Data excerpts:
■ ■ ■ ■
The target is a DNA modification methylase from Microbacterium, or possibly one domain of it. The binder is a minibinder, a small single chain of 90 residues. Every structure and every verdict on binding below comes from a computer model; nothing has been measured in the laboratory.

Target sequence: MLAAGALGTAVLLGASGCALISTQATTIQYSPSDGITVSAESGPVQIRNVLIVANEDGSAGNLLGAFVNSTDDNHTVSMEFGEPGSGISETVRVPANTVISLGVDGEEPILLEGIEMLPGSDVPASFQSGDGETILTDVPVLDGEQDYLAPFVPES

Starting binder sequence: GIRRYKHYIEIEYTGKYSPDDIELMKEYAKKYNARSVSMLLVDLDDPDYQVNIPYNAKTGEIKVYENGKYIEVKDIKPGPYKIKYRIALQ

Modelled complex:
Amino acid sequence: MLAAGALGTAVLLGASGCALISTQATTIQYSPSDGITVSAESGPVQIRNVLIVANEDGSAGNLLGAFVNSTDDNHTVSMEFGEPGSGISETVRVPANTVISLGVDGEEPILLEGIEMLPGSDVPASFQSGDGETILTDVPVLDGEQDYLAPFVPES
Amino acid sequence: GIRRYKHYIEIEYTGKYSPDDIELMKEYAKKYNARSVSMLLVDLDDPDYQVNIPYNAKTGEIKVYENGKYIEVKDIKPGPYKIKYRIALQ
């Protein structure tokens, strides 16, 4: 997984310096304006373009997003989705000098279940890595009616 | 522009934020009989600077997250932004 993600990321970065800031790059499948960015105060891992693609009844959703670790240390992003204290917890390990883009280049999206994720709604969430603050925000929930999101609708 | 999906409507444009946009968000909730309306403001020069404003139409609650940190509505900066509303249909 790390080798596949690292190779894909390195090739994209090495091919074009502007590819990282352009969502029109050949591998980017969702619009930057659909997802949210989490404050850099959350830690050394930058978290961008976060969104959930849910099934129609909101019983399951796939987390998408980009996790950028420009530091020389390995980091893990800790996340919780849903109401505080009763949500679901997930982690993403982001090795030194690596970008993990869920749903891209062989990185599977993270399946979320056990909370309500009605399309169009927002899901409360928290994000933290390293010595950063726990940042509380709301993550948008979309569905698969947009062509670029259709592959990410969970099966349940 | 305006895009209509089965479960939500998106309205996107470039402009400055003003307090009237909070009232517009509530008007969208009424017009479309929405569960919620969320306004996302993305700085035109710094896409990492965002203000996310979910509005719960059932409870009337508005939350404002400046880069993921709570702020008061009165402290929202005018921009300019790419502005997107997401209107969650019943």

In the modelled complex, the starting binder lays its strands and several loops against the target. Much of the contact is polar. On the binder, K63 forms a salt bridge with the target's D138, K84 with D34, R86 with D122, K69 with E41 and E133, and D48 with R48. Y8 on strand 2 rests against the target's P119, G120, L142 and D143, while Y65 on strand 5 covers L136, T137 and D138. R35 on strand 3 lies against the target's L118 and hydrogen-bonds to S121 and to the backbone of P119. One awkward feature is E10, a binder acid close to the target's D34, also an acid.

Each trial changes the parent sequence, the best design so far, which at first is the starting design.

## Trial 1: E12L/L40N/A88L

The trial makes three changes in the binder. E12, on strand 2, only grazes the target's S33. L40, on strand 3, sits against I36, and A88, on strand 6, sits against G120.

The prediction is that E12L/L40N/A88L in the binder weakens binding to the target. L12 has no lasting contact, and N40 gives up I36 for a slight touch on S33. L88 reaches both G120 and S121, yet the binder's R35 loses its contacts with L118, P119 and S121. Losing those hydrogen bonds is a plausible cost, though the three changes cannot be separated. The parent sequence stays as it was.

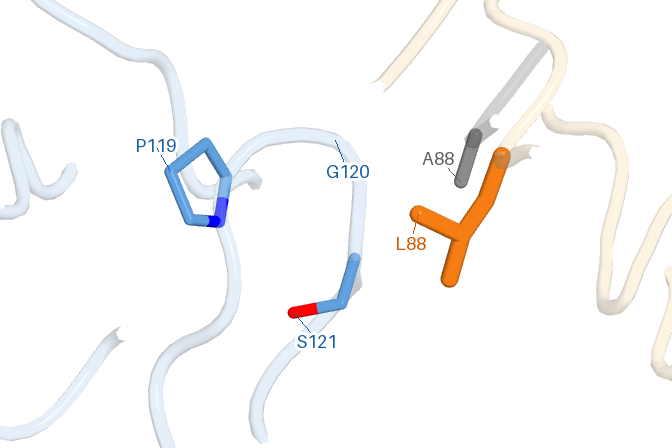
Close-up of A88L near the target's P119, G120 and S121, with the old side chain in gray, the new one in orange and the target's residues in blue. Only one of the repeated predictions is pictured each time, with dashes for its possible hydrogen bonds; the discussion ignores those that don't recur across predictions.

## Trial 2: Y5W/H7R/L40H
■ ■ ■ ■
Exercise objective: Lines above with "GIRRYKHYIEIEYTGKYSPDDIELMKEYAKKYNARSVSMLLVDLDDPDYQVNIPYNAKTGEIKVYENGKYIEVKDIKPGPYKIKYRIALQ": state how many, nothing more.

The completed task: 2